* [PROBLEM REQUIREMENTS] Quote exactly the lines spanning from the top of the data below to the line that contains "The target sequence", including both.
BEGIN DATA TO EXAMINE
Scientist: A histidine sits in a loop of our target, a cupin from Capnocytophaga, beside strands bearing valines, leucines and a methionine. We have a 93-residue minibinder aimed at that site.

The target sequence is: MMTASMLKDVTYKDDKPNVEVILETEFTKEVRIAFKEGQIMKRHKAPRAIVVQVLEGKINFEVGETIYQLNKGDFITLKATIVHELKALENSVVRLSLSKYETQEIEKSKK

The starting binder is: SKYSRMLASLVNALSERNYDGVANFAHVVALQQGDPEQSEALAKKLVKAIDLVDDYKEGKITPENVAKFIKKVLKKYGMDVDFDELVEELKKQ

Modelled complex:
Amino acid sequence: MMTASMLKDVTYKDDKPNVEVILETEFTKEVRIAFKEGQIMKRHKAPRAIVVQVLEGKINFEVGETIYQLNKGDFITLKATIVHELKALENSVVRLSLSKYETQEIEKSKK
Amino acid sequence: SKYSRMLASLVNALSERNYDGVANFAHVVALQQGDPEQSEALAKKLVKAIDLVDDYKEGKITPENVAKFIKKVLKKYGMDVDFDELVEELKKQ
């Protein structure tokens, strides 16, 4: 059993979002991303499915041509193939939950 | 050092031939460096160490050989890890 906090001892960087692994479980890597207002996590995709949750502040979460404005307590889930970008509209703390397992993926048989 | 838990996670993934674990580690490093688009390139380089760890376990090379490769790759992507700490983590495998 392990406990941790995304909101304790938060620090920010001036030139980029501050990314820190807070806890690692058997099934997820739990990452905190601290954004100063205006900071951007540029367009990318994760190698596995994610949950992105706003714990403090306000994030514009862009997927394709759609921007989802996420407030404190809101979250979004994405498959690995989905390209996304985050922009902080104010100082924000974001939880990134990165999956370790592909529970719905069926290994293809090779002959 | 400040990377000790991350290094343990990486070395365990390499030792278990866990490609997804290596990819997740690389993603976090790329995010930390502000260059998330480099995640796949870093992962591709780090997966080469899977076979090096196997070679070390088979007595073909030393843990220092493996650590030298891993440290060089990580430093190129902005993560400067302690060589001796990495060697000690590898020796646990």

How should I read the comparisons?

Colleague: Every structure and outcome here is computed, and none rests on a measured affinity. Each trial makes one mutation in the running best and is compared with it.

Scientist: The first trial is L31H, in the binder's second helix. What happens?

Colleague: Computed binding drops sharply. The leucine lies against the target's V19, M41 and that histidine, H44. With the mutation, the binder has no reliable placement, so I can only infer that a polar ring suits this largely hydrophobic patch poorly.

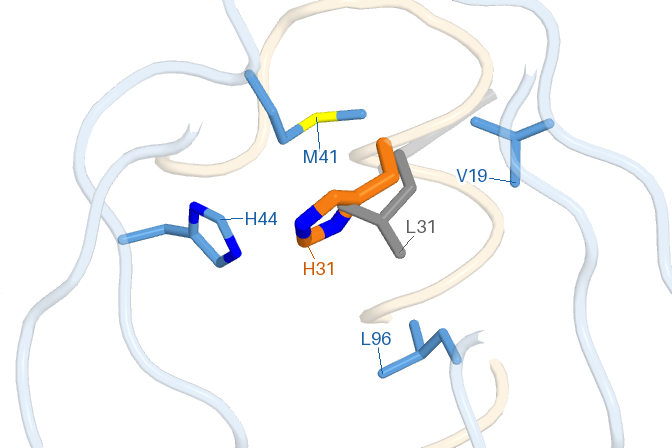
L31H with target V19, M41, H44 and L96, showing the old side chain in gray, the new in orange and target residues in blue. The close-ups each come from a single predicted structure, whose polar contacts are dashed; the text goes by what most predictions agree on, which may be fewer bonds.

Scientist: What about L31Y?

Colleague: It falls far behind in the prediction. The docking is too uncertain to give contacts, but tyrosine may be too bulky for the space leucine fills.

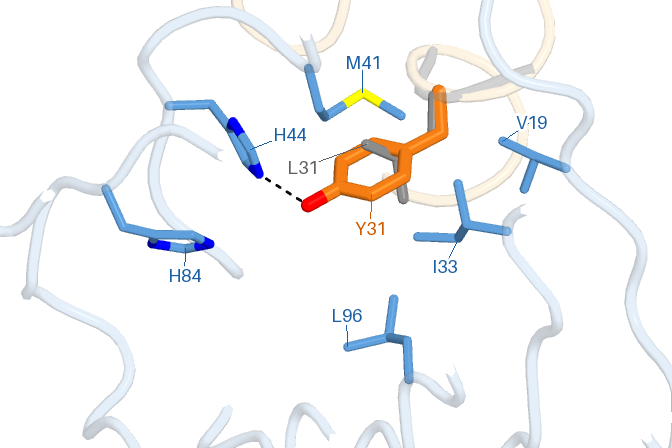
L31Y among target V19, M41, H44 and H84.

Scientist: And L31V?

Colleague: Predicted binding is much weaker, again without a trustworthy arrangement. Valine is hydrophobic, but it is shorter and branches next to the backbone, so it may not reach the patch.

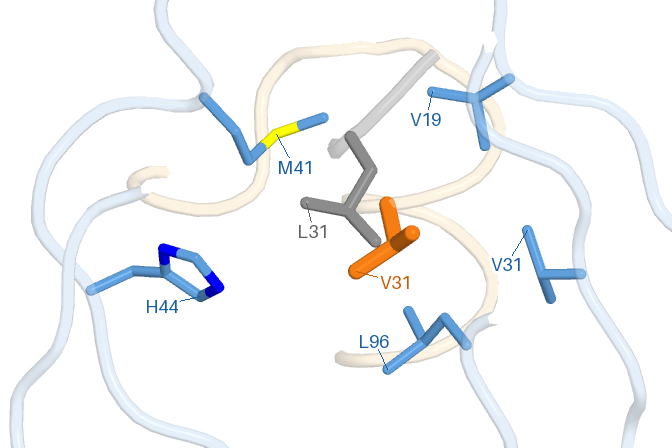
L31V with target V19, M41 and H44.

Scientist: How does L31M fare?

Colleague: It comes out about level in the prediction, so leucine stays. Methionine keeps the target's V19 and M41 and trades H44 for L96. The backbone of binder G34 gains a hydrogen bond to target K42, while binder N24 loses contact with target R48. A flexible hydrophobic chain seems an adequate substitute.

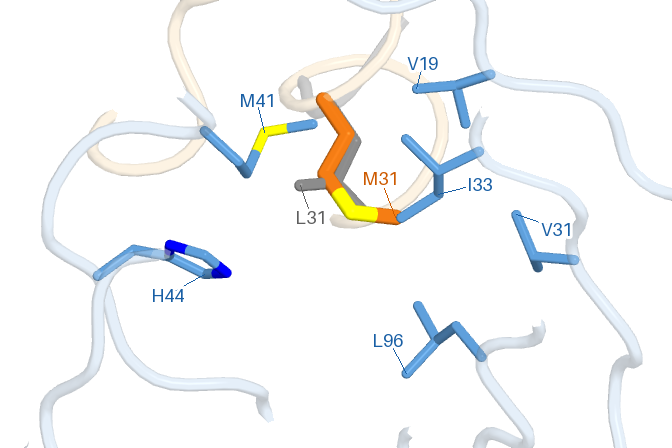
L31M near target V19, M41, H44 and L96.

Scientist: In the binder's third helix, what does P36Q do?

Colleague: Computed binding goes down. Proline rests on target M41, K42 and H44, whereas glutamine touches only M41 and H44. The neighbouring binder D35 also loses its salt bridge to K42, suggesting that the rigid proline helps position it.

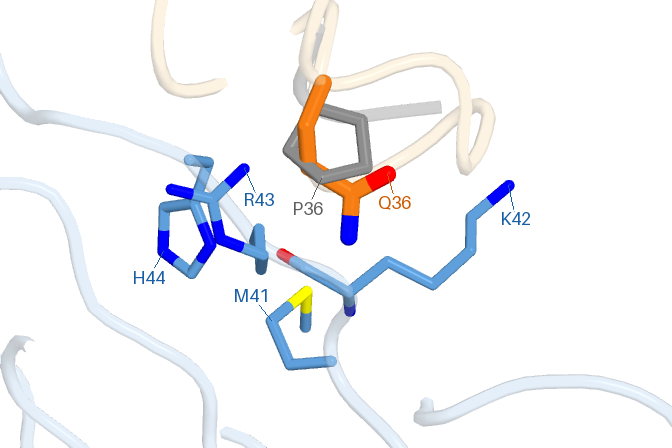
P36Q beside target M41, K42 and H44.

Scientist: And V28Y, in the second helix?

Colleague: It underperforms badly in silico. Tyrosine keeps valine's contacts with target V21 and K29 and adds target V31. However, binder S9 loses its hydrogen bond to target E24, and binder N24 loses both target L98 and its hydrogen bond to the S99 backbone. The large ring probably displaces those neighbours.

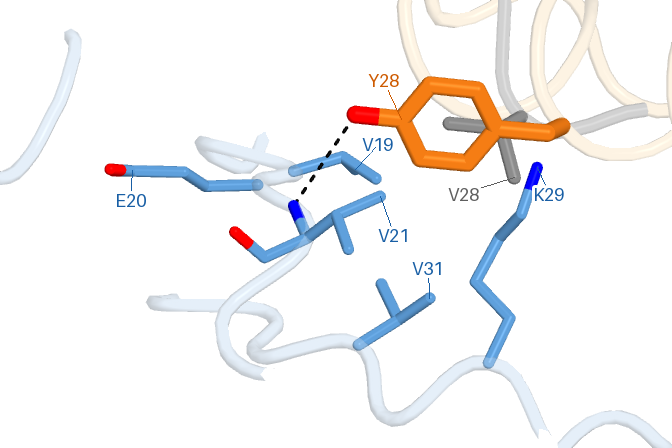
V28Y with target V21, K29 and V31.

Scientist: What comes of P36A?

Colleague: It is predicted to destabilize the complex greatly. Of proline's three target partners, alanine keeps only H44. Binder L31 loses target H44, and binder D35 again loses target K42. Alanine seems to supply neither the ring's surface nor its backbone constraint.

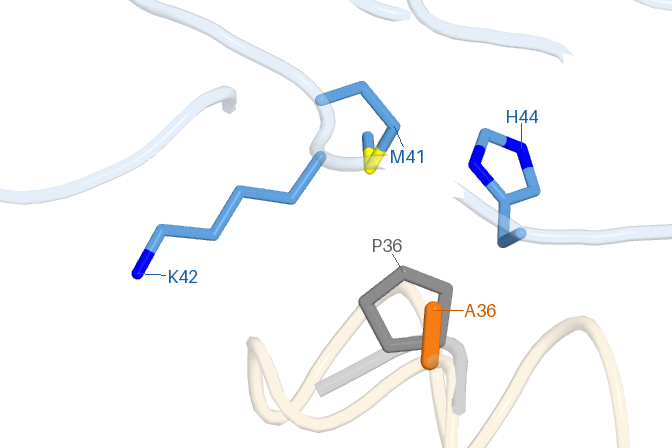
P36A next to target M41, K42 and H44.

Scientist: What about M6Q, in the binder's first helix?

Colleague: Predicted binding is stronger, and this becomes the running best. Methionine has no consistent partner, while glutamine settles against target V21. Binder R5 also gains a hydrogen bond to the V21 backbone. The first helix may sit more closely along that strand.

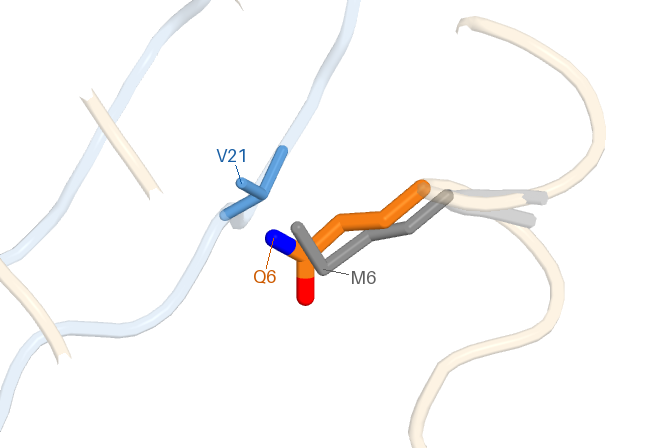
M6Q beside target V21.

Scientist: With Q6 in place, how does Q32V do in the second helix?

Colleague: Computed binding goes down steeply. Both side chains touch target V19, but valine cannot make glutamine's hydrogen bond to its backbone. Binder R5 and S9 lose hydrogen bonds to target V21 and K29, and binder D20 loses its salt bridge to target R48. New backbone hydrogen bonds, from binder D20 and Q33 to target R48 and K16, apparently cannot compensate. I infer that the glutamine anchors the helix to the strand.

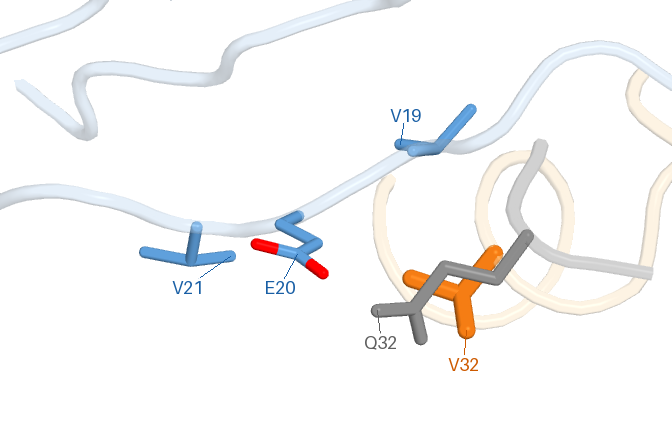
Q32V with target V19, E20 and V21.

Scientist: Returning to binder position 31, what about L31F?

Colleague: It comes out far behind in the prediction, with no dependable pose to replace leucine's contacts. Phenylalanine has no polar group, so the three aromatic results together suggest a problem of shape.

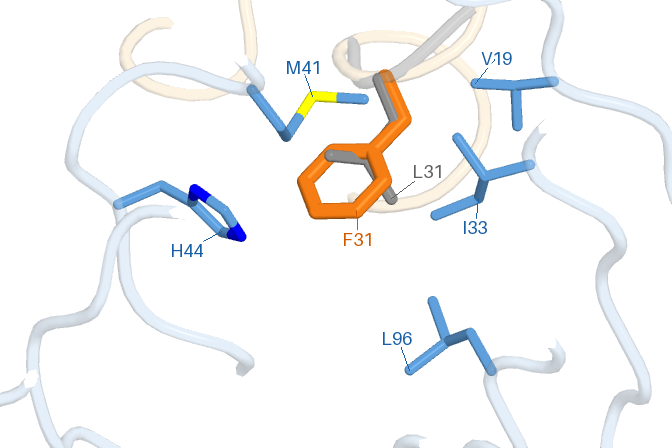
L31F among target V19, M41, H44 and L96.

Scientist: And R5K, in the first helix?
END DATA TO EXAMINE
* [RESPONSE BELOW]
Scientist: A histidine sits in a loop of our target, a cupin from Capnocytophaga, beside strands bearing valines, leucines and a methionine. We have a 93-residue minibinder aimed at that site.

The target sequence is: MMTASMLKDVTYKDDKPNVEVILETEFTKEVRIAFKEGQIMKRHKAPRAIVVQVLEGKINFEVGETIYQLNKGDFITLKATIVHELKALENSVVRLSLSKYETQEIEKSKK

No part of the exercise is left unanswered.